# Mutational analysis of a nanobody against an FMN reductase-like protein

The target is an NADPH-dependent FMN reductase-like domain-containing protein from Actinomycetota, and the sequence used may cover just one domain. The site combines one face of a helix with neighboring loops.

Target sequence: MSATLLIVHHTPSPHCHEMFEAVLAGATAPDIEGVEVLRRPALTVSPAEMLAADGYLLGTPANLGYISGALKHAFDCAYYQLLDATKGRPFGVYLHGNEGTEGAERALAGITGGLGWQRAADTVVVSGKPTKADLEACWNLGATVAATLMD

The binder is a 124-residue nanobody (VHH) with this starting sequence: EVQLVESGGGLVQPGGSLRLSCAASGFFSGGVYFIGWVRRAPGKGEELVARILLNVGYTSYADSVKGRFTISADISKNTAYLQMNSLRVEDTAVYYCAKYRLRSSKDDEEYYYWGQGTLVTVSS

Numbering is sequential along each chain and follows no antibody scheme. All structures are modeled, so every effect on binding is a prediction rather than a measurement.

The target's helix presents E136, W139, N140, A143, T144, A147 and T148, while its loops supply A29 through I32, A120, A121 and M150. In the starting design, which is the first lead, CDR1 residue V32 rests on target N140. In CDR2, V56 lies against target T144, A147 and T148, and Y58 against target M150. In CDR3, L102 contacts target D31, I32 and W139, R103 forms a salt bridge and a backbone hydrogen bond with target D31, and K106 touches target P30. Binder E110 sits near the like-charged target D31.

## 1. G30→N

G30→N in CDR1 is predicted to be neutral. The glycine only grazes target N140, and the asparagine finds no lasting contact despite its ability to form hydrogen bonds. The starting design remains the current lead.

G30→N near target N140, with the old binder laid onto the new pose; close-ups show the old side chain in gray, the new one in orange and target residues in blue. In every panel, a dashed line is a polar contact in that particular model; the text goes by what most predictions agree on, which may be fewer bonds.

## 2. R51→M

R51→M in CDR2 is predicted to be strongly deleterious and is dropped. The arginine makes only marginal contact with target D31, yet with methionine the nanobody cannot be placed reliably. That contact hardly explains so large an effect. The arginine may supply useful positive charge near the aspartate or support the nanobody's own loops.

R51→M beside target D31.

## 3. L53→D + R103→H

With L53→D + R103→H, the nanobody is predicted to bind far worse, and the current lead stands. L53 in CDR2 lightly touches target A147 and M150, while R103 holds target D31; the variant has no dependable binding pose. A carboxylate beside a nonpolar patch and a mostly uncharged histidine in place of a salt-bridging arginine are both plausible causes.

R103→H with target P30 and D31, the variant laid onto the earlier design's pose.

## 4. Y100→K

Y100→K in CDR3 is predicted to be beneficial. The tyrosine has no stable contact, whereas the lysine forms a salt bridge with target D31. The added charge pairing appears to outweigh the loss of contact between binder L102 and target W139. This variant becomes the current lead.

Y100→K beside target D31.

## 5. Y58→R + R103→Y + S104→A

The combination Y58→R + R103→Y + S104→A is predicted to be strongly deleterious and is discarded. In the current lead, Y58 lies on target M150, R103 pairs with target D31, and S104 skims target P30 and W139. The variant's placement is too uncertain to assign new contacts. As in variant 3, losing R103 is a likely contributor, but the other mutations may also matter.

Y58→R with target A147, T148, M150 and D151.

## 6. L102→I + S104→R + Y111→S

.....

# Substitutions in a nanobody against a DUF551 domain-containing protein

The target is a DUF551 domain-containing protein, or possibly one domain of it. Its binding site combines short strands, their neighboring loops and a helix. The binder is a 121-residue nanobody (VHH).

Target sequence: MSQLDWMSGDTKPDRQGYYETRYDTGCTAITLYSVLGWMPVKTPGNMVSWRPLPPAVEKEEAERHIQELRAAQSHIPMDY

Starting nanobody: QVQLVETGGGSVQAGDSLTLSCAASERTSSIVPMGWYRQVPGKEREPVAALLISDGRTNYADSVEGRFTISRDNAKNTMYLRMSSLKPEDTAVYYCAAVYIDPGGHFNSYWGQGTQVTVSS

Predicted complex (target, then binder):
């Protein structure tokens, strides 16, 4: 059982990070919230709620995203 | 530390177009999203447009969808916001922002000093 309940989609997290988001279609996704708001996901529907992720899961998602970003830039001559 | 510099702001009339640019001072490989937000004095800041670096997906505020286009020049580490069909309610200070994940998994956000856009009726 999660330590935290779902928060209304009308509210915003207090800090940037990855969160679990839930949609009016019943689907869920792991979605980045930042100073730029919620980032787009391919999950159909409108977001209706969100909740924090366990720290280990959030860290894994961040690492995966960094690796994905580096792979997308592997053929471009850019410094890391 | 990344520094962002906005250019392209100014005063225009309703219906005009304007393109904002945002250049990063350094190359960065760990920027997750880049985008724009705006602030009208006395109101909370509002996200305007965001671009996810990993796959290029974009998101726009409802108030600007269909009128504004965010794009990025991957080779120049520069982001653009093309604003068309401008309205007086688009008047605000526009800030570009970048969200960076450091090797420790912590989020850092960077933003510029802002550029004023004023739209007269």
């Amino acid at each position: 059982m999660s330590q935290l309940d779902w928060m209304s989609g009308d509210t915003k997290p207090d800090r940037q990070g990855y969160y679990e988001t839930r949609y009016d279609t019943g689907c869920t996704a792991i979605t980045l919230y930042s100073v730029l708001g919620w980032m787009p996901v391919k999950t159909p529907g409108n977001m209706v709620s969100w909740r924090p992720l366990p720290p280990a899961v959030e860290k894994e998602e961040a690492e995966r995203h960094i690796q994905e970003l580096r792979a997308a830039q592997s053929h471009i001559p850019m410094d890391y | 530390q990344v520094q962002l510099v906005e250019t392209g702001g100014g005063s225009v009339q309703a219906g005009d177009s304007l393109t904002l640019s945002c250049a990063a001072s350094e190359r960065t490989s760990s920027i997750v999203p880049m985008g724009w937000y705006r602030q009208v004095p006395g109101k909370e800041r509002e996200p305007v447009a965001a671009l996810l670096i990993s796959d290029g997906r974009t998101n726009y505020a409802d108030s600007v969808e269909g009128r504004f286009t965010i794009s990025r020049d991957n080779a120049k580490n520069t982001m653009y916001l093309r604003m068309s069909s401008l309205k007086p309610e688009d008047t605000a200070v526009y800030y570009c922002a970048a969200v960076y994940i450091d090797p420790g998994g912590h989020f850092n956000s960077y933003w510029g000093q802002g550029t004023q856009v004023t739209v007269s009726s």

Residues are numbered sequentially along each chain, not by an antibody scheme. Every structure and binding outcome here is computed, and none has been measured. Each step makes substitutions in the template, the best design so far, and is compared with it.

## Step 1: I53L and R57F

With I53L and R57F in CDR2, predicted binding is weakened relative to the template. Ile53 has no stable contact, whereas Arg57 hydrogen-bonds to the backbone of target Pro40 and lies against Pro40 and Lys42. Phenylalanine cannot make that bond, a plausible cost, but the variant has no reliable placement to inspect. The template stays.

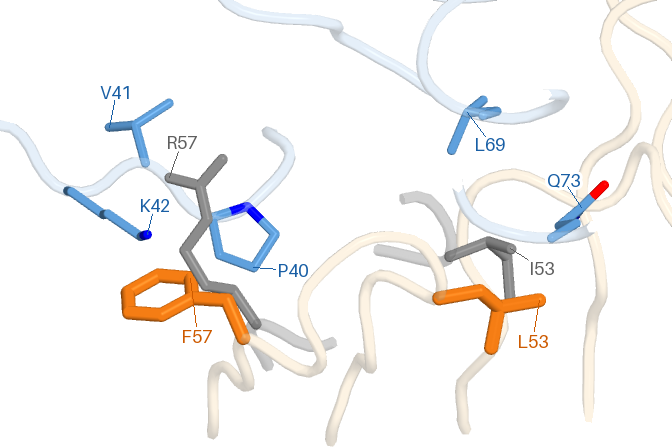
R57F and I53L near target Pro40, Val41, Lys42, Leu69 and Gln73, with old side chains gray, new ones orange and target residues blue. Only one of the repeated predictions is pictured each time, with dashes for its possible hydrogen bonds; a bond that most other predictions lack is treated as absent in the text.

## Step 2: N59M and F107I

.....

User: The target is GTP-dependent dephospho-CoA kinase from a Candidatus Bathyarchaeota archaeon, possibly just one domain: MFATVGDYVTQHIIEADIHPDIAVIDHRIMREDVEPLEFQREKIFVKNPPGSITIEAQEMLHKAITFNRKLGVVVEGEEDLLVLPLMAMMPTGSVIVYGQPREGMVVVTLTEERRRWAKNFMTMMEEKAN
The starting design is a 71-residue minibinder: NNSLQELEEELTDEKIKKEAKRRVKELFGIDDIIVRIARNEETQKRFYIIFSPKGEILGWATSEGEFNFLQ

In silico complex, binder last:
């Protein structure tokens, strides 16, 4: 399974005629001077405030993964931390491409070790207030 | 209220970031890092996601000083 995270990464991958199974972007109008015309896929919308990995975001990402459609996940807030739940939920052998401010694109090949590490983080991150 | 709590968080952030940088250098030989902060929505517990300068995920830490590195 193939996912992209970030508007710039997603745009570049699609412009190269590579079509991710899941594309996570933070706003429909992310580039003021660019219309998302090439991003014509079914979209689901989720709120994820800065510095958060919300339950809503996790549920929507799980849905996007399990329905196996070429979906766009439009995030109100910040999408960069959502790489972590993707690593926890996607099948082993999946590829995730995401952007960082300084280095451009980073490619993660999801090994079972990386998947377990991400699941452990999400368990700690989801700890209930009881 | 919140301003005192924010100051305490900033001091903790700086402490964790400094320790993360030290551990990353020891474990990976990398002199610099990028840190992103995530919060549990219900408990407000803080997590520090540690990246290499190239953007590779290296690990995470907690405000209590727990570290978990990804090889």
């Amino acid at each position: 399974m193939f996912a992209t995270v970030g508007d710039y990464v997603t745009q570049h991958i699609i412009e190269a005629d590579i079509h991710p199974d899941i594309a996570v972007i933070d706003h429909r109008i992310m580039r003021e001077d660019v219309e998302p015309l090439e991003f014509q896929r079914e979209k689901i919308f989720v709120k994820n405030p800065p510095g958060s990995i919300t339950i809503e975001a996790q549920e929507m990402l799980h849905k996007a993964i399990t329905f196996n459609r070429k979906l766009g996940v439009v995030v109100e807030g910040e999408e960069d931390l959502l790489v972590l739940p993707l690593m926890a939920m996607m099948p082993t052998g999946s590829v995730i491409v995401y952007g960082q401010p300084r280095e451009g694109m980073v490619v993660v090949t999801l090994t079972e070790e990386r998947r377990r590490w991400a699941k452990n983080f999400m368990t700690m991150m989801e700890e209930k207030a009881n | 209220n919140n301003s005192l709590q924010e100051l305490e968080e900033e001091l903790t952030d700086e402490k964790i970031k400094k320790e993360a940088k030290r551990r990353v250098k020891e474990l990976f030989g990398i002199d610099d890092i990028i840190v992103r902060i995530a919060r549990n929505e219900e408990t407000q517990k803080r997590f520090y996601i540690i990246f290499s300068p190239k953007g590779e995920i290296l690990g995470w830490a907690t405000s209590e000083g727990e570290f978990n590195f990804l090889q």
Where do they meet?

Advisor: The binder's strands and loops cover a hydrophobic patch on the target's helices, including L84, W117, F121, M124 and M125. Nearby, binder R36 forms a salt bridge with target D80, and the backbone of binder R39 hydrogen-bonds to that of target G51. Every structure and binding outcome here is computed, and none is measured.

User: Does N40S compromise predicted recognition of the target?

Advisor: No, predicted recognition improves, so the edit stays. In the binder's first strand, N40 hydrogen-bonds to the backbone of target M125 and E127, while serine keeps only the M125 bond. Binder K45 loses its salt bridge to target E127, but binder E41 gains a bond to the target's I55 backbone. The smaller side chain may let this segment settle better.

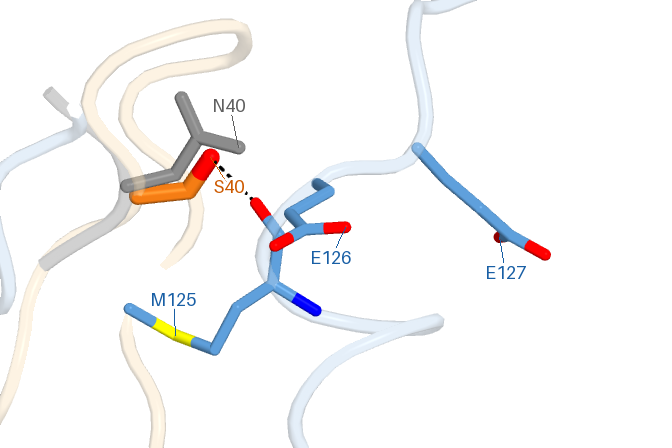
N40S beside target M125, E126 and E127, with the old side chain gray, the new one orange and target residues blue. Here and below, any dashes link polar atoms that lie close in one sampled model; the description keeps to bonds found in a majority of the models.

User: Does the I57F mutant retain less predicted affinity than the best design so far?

.....

Prompt: Taking the entries above, write out exactly each line from the one holding "# Mutational analysis" to the one holding "G30→N in CDR1", both included, and stop there.

Exercise solution:
# Mutational analysis of a nanobody against an FMN reductase-like protein

The target is an NADPH-dependent FMN reductase-like domain-containing protein from Actinomycetota, and the sequence used may cover just one domain. The site combines one face of a helix with neighboring loops.

Target sequence: MSATLLIVHHTPSPHCHEMFEAVLAGATAPDIEGVEVLRRPALTVSPAEMLAADGYLLGTPANLGYISGALKHAFDCAYYQLLDATKGRPFGVYLHGNEGTEGAERALAGITGGLGWQRAADTVVVSGKPTKADLEACWNLGATVAATLMD

The binder is a 124-residue nanobody (VHH) with this starting sequence: EVQLVESGGGLVQPGGSLRLSCAASGFFSGGVYFIGWVRRAPGKGEELVARILLNVGYTSYADSVKGRFTISADISKNTAYLQMNSLRVEDTAVYYCAKYRLRSSKDDEEYYYWGQGTLVTVSS

Numbering is sequential along each chain and follows no antibody scheme. All structures are modeled, so every effect on binding is a prediction rather than a measurement.

The target's helix presents E136, W139, N140, A143, T144, A147 and T148, while its loops supply A29 through I32, A120, A121 and M150. In the starting design, which is the first lead, CDR1 residue V32 rests on target N140. In CDR2, V56 lies against target T144, A147 and T148, and Y58 against target M150. In CDR3, L102 contacts target D31, I32 and W139, R103 forms a salt bridge and a backbone hydrogen bond with target D31, and K106 touches target P30. Binder E110 sits near the like-charged target D31.

## 1. G30→N

G30→N in CDR1 is predicted to be neutral. The glycine only grazes target N140, and the asparagine finds no lasting contact despite its ability to form hydrogen bonds. The starting design remains the current lead.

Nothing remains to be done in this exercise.